A bodily journey into the invisible, where Butoh meets the Andean cosmovision. Through deep movement and connection with the elements of nature, we will explore the body as a sensitive and ritual territory. An invitation to inhabit dance as a rite of transformation, memory, and return to the essential.
This workshop offers a space for deep exploration where Butoh dance intertwines with the Andean cosmovision. Through exercises of perception, stillness, and movement, participants are invited to listen to the body as a sensitive territory in constant dialogue with nature and its forces. The Andean worldview reminds us that everything that exists —human, animal, mineral, vegetal, cosmic— is woven into the same web of relationships. From this perspective, the body becomes ritual: an act of offering, reciprocity, and openness to the invisible.
Movement emerges from the connection with the elements and with the ancestral memory that inhabits every gesture, beyond form and aesthetics. Butoh, with its search for the essential and its ability to move between life and death, fragility and strength, offers an ideal language to enter this territory. The workshop is thus a path of transformation: a dance that is not performed but that happens; a space to recognize the archaic and the contemporary that coexist within the body, allowing an authentic expression to emerge —one that connects the personal with the collective, the intimate with the universal.
Andrea Casallas is the founder of “Yakwa Dance,” a dancer and ethnopedagogue from Colombia.
She has been living in Switzerland since 2007. Since 2005, she has been intensively involved in Butoh dance and has trained with renowned teachers such as Yumiko Yoshioka, Tadashi Endo, Atsushi Takenoushi, Susana Reyes, Susanne Daeppen, and Minako Seki.

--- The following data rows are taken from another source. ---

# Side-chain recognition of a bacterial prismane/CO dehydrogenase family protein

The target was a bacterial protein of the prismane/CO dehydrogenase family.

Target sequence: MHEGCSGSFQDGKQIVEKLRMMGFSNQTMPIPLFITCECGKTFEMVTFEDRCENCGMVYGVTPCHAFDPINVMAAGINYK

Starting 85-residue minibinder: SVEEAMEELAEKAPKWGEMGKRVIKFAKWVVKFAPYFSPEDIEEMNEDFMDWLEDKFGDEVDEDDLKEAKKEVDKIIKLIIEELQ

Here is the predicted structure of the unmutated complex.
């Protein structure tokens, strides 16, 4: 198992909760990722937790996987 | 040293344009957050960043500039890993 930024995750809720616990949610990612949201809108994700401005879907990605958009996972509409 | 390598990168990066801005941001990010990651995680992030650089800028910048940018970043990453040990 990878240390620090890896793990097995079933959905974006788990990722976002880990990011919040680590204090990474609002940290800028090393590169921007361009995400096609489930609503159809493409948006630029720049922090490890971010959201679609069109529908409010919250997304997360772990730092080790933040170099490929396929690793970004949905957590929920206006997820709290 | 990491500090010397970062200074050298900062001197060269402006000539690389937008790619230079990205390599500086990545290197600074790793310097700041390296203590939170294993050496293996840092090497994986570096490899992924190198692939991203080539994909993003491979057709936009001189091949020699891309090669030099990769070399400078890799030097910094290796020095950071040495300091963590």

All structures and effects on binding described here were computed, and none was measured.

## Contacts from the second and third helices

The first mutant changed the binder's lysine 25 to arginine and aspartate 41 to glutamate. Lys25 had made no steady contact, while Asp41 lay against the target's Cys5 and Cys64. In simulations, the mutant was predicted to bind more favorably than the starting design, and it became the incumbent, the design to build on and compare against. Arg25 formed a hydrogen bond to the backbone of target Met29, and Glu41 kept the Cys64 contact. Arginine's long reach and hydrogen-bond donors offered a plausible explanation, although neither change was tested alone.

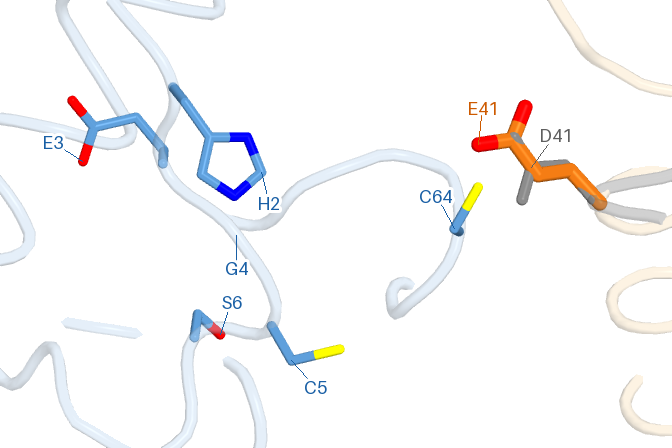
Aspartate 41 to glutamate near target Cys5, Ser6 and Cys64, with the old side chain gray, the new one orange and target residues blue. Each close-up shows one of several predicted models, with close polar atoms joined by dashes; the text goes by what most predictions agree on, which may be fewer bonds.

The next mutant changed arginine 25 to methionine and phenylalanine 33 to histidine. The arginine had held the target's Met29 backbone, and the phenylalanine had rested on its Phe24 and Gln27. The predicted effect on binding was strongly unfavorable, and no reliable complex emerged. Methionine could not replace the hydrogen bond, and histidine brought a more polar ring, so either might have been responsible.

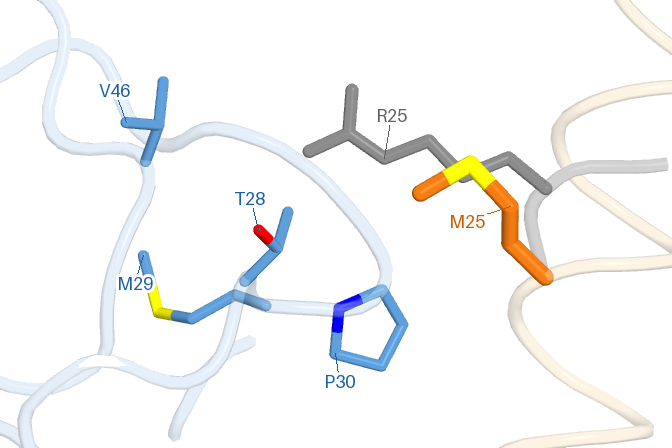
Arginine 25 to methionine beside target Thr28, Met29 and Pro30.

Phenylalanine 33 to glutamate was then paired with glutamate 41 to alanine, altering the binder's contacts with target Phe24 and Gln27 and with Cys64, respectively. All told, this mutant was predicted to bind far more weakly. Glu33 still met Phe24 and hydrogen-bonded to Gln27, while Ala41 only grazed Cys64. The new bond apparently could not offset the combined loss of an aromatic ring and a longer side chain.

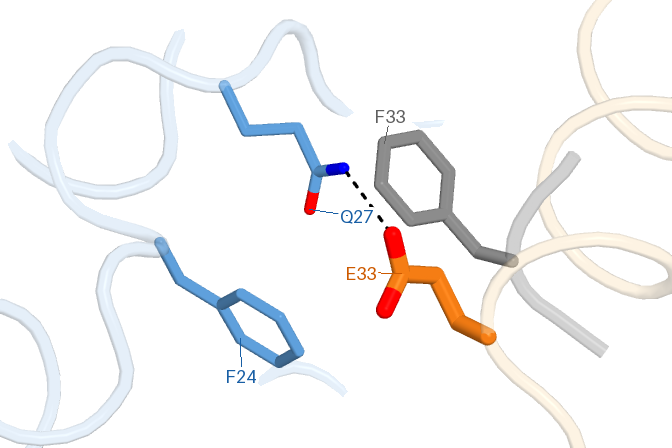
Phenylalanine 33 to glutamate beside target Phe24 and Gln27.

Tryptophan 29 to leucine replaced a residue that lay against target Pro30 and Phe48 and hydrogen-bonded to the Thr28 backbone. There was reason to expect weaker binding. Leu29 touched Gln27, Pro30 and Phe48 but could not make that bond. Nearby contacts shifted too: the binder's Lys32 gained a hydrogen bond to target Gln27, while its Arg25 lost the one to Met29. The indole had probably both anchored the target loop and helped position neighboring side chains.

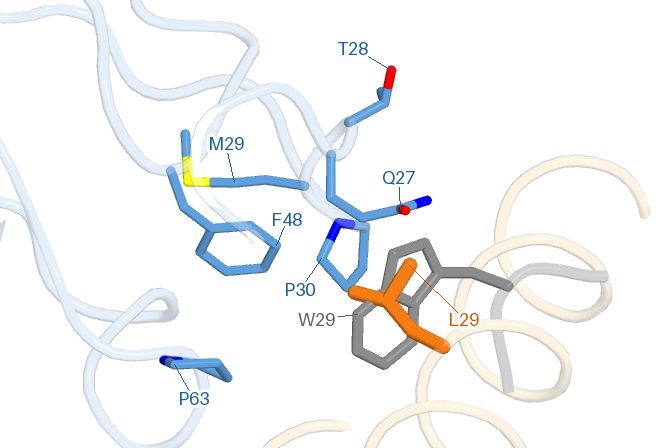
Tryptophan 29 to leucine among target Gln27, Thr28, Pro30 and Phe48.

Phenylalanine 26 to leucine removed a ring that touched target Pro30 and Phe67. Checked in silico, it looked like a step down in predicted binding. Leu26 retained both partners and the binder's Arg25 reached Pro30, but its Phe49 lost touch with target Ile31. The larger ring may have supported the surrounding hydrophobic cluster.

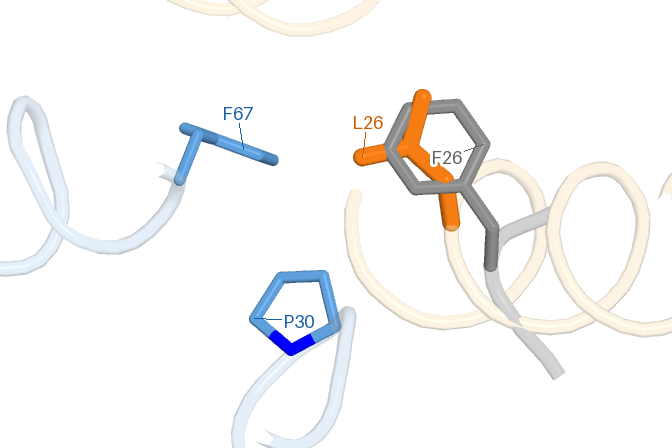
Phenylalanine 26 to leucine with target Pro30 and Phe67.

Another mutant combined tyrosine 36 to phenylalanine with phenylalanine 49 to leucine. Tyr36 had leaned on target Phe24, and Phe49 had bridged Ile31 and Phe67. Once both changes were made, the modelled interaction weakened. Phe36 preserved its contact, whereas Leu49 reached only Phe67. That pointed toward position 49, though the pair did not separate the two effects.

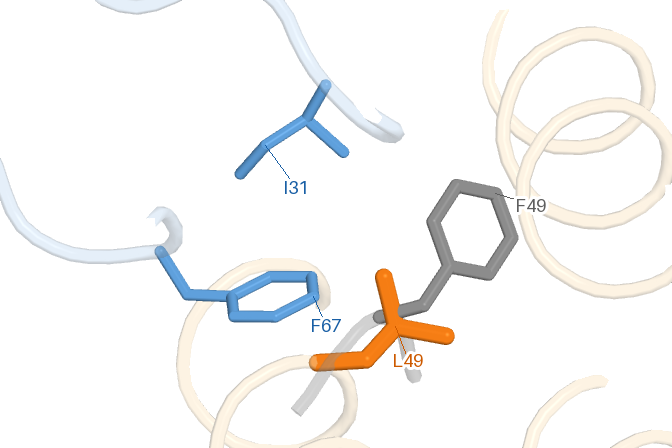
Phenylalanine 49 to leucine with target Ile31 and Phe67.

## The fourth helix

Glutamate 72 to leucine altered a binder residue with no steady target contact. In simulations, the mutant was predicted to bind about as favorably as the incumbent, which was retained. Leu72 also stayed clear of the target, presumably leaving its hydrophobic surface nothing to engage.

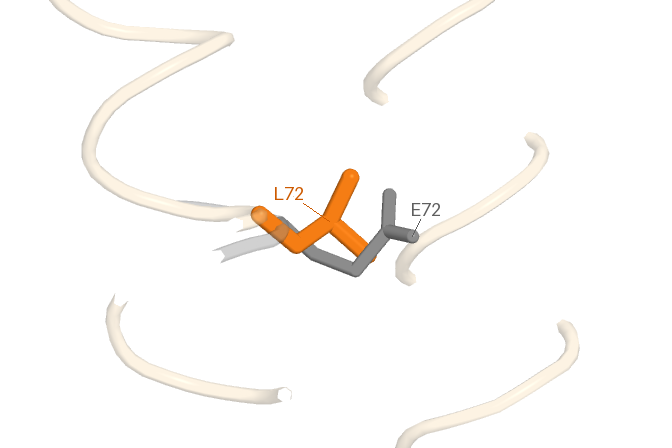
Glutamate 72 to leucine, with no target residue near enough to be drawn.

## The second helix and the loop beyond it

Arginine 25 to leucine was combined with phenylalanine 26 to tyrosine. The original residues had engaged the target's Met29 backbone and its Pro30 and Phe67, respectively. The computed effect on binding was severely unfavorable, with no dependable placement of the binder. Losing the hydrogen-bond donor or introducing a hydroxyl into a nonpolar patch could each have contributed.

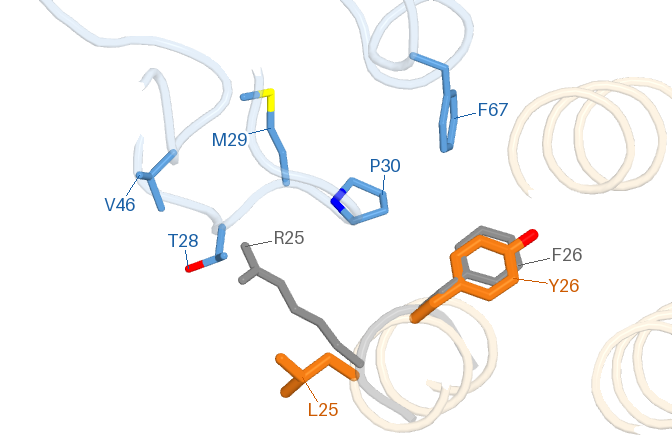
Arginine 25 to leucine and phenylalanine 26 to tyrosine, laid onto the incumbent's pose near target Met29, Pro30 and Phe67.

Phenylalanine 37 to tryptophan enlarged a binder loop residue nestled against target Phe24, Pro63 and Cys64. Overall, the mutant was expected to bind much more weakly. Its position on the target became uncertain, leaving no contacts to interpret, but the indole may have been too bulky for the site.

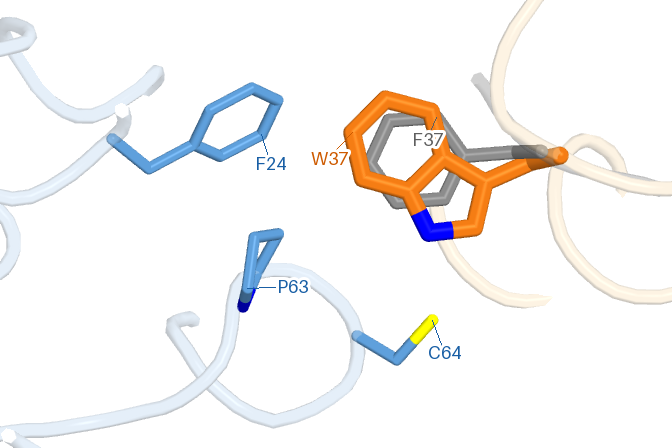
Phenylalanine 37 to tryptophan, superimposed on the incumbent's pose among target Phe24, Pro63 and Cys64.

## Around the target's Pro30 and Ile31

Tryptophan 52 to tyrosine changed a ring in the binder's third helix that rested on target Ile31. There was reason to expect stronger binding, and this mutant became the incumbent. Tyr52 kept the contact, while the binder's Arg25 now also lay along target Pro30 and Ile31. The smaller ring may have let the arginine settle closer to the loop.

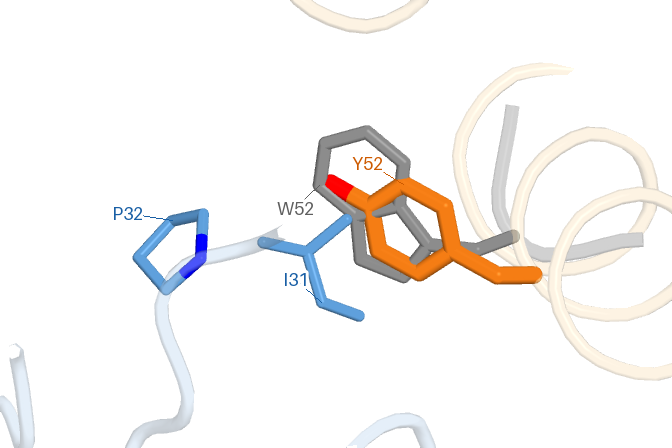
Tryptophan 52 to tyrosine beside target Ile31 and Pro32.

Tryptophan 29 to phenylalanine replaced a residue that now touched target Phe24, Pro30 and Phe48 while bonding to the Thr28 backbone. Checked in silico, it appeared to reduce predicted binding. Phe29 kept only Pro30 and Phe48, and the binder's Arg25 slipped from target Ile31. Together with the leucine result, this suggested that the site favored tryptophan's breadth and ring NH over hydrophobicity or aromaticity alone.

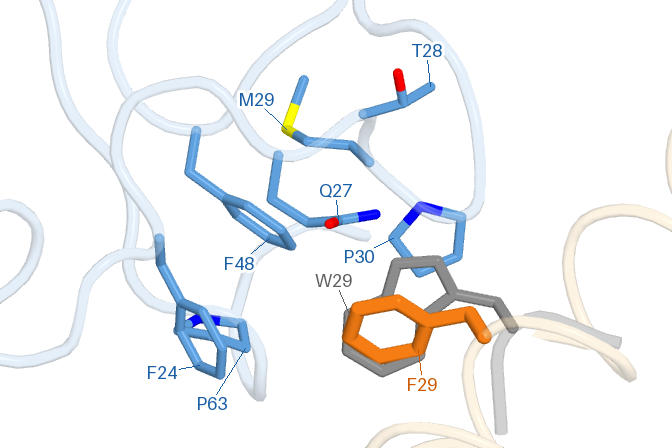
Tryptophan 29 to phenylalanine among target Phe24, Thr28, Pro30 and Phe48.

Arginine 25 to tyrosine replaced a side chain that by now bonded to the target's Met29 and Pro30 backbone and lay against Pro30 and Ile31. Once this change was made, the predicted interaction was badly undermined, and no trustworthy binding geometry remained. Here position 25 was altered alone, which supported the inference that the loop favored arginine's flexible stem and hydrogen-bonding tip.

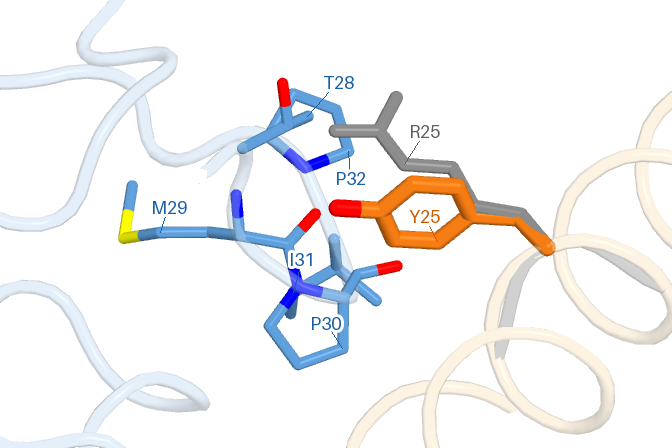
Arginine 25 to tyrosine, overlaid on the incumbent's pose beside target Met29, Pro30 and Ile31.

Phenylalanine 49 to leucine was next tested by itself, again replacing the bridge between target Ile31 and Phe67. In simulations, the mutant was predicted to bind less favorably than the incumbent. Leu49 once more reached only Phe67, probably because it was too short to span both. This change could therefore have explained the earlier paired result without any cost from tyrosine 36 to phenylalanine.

Andrea has found in Butoh dance the perfect channel to develop an authentic and radical dance form that offers her an infinite palette for creative expression that transcends material form. In her pieces and performances, Andrea explores themes such as birth and death, femininity, visible and invisible structures, fragility and strength, archaism and modernity, always based on deep physical, sensory, emotional, and philosophical research that supports these themes and translates them into a unique and personal dance language.
Andrea has received the Off-Stage Scholarship 2016, Förderazekt 2021, and CicaS scholarships from the Canton of Bern, Switzerland. These scholarships have enabled her to conduct research in the field of Butoh dance and ethnic dances in South America.